TASK DESCRIPTION → Repeat, word for word, each of the records shown below, without their pictures.

ENTRIES SUPPLIED →
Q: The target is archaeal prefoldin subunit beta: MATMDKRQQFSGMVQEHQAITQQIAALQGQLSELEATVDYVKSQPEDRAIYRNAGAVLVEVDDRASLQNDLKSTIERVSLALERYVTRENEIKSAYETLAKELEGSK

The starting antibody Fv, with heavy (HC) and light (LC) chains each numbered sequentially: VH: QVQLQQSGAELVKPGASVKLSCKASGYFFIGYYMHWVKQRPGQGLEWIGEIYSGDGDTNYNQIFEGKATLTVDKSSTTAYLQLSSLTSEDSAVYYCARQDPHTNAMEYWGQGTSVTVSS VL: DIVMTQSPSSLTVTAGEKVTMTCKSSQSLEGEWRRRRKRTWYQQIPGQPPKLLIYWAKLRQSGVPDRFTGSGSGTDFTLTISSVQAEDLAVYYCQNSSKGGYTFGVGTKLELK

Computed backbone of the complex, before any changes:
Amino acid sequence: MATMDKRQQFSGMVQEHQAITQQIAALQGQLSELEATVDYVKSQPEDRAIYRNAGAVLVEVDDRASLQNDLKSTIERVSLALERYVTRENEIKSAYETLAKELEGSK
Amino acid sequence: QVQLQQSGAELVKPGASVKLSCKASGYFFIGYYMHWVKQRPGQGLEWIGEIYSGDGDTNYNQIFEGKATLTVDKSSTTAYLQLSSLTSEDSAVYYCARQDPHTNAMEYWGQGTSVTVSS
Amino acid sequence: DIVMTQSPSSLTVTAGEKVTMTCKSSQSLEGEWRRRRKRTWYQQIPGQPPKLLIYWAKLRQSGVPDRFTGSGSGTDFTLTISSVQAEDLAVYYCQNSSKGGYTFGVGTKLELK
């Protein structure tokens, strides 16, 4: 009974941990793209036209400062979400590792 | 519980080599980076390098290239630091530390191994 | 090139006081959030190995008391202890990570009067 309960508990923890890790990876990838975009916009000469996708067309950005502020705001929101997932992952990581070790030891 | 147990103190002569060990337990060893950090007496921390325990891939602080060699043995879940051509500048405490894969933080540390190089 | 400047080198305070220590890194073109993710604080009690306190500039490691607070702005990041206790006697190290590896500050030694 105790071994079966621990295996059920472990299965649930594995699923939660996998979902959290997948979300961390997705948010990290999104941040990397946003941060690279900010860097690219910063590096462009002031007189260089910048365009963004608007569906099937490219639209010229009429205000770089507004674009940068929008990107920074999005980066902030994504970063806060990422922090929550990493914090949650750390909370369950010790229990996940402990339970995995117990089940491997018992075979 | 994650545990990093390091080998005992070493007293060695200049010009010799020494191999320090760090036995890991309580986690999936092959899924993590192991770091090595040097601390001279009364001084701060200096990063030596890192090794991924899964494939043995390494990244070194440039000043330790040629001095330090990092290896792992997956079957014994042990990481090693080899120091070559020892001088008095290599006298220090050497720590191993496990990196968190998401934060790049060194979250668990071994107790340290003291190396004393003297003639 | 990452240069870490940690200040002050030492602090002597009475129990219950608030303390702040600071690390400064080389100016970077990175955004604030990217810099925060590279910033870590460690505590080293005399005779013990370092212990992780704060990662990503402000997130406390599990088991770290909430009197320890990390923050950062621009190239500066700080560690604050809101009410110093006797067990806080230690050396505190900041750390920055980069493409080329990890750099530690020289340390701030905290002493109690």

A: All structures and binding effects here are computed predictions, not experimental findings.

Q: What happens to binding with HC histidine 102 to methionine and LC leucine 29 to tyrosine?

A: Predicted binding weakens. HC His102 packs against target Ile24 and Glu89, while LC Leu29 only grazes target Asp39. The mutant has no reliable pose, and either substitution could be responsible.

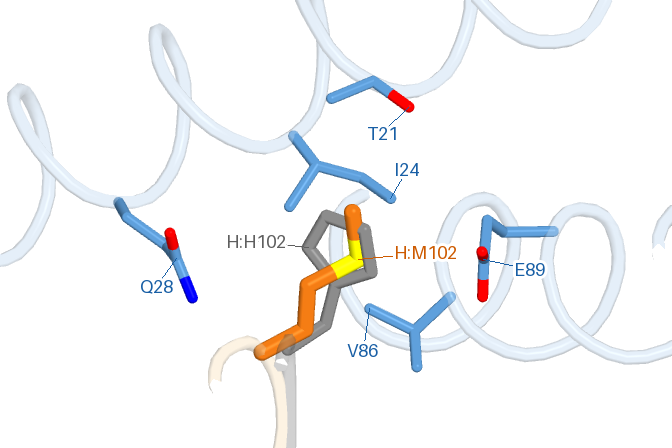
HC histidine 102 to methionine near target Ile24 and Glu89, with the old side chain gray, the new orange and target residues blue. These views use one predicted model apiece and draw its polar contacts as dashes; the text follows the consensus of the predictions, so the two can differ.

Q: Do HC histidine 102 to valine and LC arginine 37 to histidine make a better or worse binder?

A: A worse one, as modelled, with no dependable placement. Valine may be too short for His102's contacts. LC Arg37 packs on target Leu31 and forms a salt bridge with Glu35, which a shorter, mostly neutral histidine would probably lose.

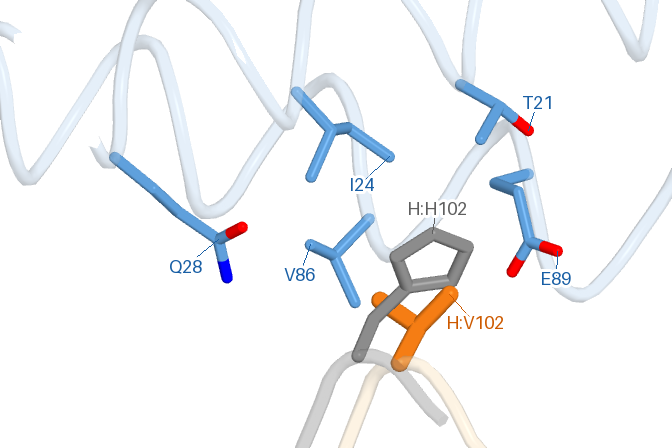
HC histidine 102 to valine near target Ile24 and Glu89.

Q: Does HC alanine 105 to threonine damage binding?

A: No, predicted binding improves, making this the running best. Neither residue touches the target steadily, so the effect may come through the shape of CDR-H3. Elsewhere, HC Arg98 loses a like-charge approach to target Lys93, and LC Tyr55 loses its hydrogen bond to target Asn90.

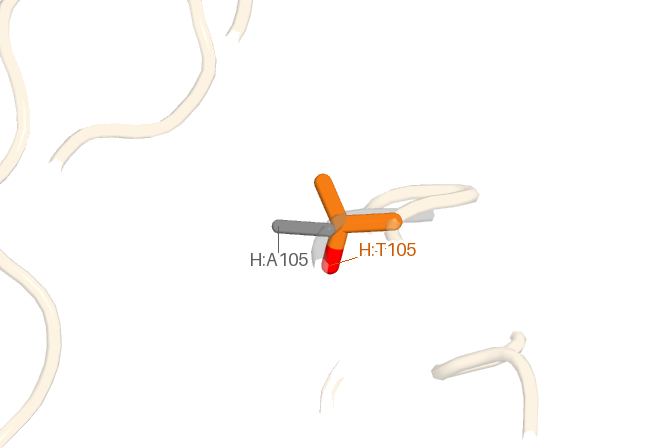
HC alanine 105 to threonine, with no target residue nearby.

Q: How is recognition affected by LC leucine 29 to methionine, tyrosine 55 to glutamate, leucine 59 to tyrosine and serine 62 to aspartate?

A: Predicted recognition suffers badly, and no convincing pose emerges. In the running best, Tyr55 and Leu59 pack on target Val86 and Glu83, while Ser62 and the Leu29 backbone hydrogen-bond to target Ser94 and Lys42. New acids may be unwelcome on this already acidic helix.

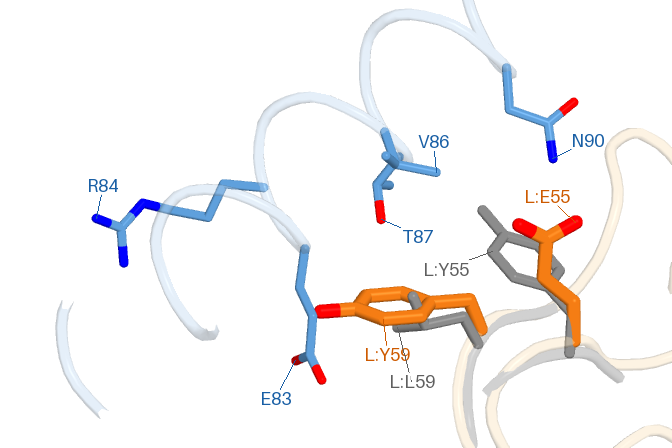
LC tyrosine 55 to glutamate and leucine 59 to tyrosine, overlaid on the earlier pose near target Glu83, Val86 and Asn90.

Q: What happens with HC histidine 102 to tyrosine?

TASK RESULT →
Q: The target is archaeal prefoldin subunit beta: MATMDKRQQFSGMVQEHQAITQQIAALQGQLSELEATVDYVKSQPEDRAIYRNAGAVLVEVDDRASLQNDLKSTIERVSLALERYVTRENEIKSAYETLAKELEGSK

The starting antibody Fv, with heavy (HC) and light (LC) chains each numbered sequentially: VH: QVQLQQSGAELVKPGASVKLSCKASGYFFIGYYMHWVKQRPGQGLEWIGEIYSGDGDTNYNQIFEGKATLTVDKSSTTAYLQLSSLTSEDSAVYYCARQDPHTNAMEYWGQGTSVTVSS VL: DIVMTQSPSSLTVTAGEKVTMTCKSSQSLEGEWRRRRKRTWYQQIPGQPPKLLIYWAKLRQSGVPDRFTGSGSGTDFTLTISSVQAEDLAVYYCQNSSKGGYTFGVGTKLELK

Computed backbone of the complex, before any changes:
Amino acid sequence: MATMDKRQQFSGMVQEHQAITQQIAALQGQLSELEATVDYVKSQPEDRAIYRNAGAVLVEVDDRASLQNDLKSTIERVSLALERYVTRENEIKSAYETLAKELEGSK
Amino acid sequence: QVQLQQSGAELVKPGASVKLSCKASGYFFIGYYMHWVKQRPGQGLEWIGEIYSGDGDTNYNQIFEGKATLTVDKSSTTAYLQLSSLTSEDSAVYYCARQDPHTNAMEYWGQGTSVTVSS
Amino acid sequence: DIVMTQSPSSLTVTAGEKVTMTCKSSQSLEGEWRRRRKRTWYQQIPGQPPKLLIYWAKLRQSGVPDRFTGSGSGTDFTLTISSVQAEDLAVYYCQNSSKGGYTFGVGTKLELK
């Protein structure tokens, strides 16, 4: 009974941990793209036209400062979400590792 | 519980080599980076390098290239630091530390191994 | 090139006081959030190995008391202890990570009067 309960508990923890890790990876990838975009916009000469996708067309950005502020705001929101997932992952990581070790030891 | 147990103190002569060990337990060893950090007496921390325990891939602080060699043995879940051509500048405490894969933080540390190089 | 400047080198305070220590890194073109993710604080009690306190500039490691607070702005990041206790006697190290590896500050030694 105790071994079966621990295996059920472990299965649930594995699923939660996998979902959290997948979300961390997705948010990290999104941040990397946003941060690279900010860097690219910063590096462009002031007189260089910048365009963004608007569906099937490219639209010229009429205000770089507004674009940068929008990107920074999005980066902030994504970063806060990422922090929550990493914090949650750390909370369950010790229990996940402990339970995995117990089940491997018992075979 | 994650545990990093390091080998005992070493007293060695200049010009010799020494191999320090760090036995890991309580986690999936092959899924993590192991770091090595040097601390001279009364001084701060200096990063030596890192090794991924899964494939043995390494990244070194440039000043330790040629001095330090990092290896792992997956079957014994042990990481090693080899120091070559020892001088008095290599006298220090050497720590191993496990990196968190998401934060790049060194979250668990071994107790340290003291190396004393003297003639 | 990452240069870490940690200040002050030492602090002597009475129990219950608030303390702040600071690390400064080389100016970077990175955004604030990217810099925060590279910033870590460690505590080293005399005779013990370092212990992780704060990662990503402000997130406390599990088991770290909430009197320890990390923050950062621009190239500066700080560690604050809101009410110093006797067990806080230690050396505190900041750390920055980069493409080329990890750099530690020289340390701030905290002493109690």

A: All structures and binding effects here are computed predictions, not experimental findings.

Q: What happens to binding with HC histidine 102 to methionine and LC leucine 29 to tyrosine?

A: Predicted binding weakens. HC His102 packs against target Ile24 and Glu89, while LC Leu29 only grazes target Asp39. The mutant has no reliable pose, and either substitution could be responsible.

HC histidine 102 to methionine near target Ile24 and Glu89, with the old side chain gray, the new orange and target residues blue. These views use one predicted model apiece and draw its polar contacts as dashes; the text follows the consensus of the predictions, so the two can differ.

Q: Do HC histidine 102 to valine and LC arginine 37 to histidine make a better or worse binder?

A: A worse one, as modelled, with no dependable placement. Valine may be too short for His102's contacts. LC Arg37 packs on target Leu31 and forms a salt bridge with Glu35, which a shorter, mostly neutral histidine would probably lose.

HC histidine 102 to valine near target Ile24 and Glu89.

Q: Does HC alanine 105 to threonine damage binding?

A: No, predicted binding improves, making this the running best. Neither residue touches the target steadily, so the effect may come through the shape of CDR-H3. Elsewhere, HC Arg98 loses a like-charge approach to target Lys93, and LC Tyr55 loses its hydrogen bond to target Asn90.

HC alanine 105 to threonine, with no target residue nearby.

Q: How is recognition affected by LC leucine 29 to methionine, tyrosine 55 to glutamate, leucine 59 to tyrosine and serine 62 to aspartate?

A: Predicted recognition suffers badly, and no convincing pose emerges. In the running best, Tyr55 and Leu59 pack on target Val86 and Glu83, while Ser62 and the Leu29 backbone hydrogen-bond to target Ser94 and Lys42. New acids may be unwelcome on this already acidic helix.

LC tyrosine 55 to glutamate and leucine 59 to tyrosine, overlaid on the earlier pose near target Glu83, Val86 and Asn90.

Q: What happens with HC histidine 102 to tyrosine?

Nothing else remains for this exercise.